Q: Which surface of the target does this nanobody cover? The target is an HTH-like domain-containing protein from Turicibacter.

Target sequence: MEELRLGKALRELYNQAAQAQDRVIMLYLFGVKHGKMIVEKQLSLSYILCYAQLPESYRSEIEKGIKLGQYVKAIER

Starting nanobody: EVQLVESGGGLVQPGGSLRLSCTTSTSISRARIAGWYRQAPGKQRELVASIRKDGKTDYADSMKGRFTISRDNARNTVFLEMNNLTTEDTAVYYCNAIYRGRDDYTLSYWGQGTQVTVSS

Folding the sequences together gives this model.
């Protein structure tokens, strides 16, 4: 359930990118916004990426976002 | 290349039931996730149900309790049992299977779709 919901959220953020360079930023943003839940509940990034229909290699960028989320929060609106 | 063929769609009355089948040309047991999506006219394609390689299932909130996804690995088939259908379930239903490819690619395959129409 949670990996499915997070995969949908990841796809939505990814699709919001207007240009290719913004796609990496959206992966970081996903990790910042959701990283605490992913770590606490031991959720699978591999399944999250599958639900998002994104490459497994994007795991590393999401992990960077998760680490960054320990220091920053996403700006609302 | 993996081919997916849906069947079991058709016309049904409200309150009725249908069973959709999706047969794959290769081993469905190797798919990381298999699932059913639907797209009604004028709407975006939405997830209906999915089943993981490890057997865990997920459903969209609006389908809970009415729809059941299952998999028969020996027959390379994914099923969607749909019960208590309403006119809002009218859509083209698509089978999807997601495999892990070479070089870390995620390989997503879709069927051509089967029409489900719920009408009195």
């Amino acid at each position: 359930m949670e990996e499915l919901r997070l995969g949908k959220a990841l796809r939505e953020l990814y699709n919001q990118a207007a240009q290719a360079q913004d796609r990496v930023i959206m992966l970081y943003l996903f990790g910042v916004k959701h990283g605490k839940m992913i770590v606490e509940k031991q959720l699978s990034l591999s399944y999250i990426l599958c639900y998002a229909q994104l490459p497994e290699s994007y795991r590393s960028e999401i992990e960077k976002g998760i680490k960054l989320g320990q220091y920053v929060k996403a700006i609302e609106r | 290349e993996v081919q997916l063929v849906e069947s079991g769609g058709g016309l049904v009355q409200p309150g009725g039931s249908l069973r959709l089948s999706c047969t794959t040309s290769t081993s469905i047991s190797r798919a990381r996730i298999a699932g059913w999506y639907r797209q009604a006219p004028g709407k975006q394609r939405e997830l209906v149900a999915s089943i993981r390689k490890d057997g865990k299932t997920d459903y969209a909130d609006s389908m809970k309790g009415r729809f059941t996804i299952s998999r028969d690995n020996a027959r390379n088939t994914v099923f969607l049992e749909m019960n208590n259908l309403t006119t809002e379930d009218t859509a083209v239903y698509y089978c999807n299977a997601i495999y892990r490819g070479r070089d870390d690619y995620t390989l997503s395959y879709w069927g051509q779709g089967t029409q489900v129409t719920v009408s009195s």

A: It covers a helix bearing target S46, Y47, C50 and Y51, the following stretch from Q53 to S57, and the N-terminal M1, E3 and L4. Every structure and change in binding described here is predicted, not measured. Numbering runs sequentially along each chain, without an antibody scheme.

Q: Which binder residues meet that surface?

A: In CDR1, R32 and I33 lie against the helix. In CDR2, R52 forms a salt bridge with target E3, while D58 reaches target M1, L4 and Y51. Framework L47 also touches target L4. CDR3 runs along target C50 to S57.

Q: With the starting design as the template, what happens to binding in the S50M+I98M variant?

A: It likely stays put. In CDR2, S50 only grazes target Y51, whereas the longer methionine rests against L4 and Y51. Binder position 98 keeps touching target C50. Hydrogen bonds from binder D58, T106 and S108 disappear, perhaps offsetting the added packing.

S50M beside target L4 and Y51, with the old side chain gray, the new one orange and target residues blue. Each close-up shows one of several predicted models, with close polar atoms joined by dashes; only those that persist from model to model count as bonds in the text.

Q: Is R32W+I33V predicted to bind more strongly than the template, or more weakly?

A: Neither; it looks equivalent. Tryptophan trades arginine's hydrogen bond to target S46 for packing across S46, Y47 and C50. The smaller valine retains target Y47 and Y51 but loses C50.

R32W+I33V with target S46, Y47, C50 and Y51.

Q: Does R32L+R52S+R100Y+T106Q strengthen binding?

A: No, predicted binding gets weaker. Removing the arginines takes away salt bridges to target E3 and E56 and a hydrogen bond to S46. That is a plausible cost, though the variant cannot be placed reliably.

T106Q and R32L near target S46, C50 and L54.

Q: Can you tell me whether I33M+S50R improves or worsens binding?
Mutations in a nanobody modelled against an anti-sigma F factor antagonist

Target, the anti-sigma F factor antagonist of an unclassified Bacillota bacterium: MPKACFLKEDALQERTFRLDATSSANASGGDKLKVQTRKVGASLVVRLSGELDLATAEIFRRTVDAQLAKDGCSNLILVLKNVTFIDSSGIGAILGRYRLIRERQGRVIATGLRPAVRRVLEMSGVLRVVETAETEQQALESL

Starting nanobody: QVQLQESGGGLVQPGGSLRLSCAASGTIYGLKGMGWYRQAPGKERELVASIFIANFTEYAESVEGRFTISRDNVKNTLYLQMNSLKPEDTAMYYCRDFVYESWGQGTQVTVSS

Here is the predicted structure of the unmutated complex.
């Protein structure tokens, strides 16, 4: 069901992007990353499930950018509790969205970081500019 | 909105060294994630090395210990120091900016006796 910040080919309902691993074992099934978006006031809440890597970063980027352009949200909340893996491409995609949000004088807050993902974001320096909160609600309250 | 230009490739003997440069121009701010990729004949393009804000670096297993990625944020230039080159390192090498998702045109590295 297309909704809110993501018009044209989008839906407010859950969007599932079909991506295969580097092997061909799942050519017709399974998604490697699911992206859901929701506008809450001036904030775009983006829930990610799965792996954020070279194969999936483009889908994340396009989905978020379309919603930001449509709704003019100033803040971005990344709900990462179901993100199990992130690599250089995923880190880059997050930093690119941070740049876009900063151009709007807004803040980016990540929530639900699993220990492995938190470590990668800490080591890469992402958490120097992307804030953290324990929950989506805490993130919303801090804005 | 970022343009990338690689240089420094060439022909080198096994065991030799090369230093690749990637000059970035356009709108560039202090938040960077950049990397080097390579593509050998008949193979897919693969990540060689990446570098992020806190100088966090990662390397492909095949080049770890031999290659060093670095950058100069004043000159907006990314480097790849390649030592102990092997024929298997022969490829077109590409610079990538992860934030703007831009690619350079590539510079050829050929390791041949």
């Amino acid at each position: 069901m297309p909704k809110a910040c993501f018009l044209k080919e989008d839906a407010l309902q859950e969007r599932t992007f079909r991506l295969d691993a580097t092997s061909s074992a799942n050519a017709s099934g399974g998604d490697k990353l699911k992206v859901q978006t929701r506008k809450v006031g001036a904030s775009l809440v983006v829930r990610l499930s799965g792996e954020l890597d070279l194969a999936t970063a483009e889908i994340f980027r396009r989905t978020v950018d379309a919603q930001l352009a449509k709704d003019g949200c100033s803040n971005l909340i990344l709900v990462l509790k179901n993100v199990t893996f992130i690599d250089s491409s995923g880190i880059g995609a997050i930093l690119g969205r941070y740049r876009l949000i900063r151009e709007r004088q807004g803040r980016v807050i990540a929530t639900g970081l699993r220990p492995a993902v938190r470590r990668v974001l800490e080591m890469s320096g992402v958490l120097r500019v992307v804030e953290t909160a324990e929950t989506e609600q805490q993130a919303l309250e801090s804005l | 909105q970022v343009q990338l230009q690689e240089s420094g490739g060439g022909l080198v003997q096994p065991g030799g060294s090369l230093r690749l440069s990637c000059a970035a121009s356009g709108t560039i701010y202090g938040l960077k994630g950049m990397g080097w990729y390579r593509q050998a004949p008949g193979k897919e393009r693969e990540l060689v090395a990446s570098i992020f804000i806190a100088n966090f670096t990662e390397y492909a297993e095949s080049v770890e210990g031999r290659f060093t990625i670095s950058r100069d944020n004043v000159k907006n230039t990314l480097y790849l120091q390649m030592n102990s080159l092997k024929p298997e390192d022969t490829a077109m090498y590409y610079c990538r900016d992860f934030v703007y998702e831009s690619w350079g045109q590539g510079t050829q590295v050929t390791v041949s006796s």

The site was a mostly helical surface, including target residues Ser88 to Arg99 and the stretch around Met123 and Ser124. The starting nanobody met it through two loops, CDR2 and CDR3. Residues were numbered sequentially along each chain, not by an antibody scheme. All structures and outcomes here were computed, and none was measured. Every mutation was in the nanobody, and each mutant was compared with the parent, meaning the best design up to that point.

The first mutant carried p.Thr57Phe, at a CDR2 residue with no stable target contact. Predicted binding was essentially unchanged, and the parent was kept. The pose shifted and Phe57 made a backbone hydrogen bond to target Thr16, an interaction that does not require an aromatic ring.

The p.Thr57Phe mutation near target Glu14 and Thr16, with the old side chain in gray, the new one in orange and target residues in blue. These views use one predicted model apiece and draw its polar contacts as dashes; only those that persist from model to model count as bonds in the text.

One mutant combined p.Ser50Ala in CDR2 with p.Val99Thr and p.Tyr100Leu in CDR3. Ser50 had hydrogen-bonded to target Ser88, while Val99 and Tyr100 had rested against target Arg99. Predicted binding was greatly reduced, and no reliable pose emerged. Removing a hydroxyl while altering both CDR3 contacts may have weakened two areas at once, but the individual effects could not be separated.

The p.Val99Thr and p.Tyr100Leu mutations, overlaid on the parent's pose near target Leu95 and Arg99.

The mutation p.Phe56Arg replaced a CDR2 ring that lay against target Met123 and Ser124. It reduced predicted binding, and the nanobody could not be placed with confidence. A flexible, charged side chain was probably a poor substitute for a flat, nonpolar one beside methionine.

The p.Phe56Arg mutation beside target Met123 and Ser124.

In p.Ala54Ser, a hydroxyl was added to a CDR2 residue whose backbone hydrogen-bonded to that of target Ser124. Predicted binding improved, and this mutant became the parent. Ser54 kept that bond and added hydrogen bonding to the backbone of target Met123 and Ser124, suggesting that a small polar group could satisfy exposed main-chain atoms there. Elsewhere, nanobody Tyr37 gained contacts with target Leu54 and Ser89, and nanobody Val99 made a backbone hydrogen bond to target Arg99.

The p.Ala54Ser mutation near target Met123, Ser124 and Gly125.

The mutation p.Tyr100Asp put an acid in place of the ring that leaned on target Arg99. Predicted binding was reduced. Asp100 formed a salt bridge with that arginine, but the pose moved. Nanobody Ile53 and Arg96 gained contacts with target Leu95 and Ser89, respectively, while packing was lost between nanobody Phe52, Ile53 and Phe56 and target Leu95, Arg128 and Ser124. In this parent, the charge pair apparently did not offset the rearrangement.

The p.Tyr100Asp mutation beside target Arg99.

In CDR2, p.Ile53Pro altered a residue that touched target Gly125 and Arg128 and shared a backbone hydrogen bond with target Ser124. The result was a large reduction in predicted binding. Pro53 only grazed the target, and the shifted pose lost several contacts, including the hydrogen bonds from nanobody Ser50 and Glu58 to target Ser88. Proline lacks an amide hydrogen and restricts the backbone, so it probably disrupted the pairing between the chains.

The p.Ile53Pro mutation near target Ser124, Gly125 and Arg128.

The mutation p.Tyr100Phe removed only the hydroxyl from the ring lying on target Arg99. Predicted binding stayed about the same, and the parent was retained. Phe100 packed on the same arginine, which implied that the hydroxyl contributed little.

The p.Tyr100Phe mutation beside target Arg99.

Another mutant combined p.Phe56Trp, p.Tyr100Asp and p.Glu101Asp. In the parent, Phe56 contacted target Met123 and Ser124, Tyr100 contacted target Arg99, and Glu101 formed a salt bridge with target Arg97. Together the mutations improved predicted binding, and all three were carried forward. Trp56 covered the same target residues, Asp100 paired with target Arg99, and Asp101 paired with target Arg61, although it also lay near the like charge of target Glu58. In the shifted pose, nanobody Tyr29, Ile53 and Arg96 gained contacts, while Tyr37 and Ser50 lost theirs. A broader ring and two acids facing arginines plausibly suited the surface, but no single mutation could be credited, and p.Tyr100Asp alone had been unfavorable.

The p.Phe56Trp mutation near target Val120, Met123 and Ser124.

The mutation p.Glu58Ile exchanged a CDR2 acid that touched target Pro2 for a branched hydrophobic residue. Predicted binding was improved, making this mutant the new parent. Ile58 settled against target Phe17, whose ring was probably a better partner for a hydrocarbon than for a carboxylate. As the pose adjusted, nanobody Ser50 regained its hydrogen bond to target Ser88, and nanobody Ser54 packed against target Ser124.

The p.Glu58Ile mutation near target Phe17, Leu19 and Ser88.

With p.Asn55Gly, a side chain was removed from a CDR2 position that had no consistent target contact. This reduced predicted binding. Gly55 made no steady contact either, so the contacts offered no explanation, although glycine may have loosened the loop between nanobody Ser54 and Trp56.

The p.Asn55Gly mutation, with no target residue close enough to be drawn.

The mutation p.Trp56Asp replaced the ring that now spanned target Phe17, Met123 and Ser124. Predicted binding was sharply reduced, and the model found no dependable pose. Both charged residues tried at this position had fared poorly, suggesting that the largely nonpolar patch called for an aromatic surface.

+---+

▶ Aim of the task
Copy the lines above exactly. Start with the line containing "The p.Phe56Trp mutation", end with the line containing "The p.Asn55Gly mutation, with", and include both.

▶ Result
The p.Phe56Trp mutation near target Val120, Met123 and Ser124.

The mutation p.Glu58Ile exchanged a CDR2 acid that touched target Pro2 for a branched hydrophobic residue. Predicted binding was improved, making this mutant the new parent. Ile58 settled against target Phe17, whose ring was probably a better partner for a hydrocarbon than for a carboxylate. As the pose adjusted, nanobody Ser50 regained its hydrogen bond to target Ser88, and nanobody Ser54 packed against target Ser124.

The p.Glu58Ile mutation near target Phe17, Leu19 and Ser88.

With p.Asn55Gly, a side chain was removed from a CDR2 position that had no consistent target contact. This reduced predicted binding. Gly55 made no steady contact either, so the contacts offered no explanation, although glycine may have loosened the loop between nanobody Ser54 and Trp56.

The p.Asn55Gly mutation, with no target residue close enough to be drawn.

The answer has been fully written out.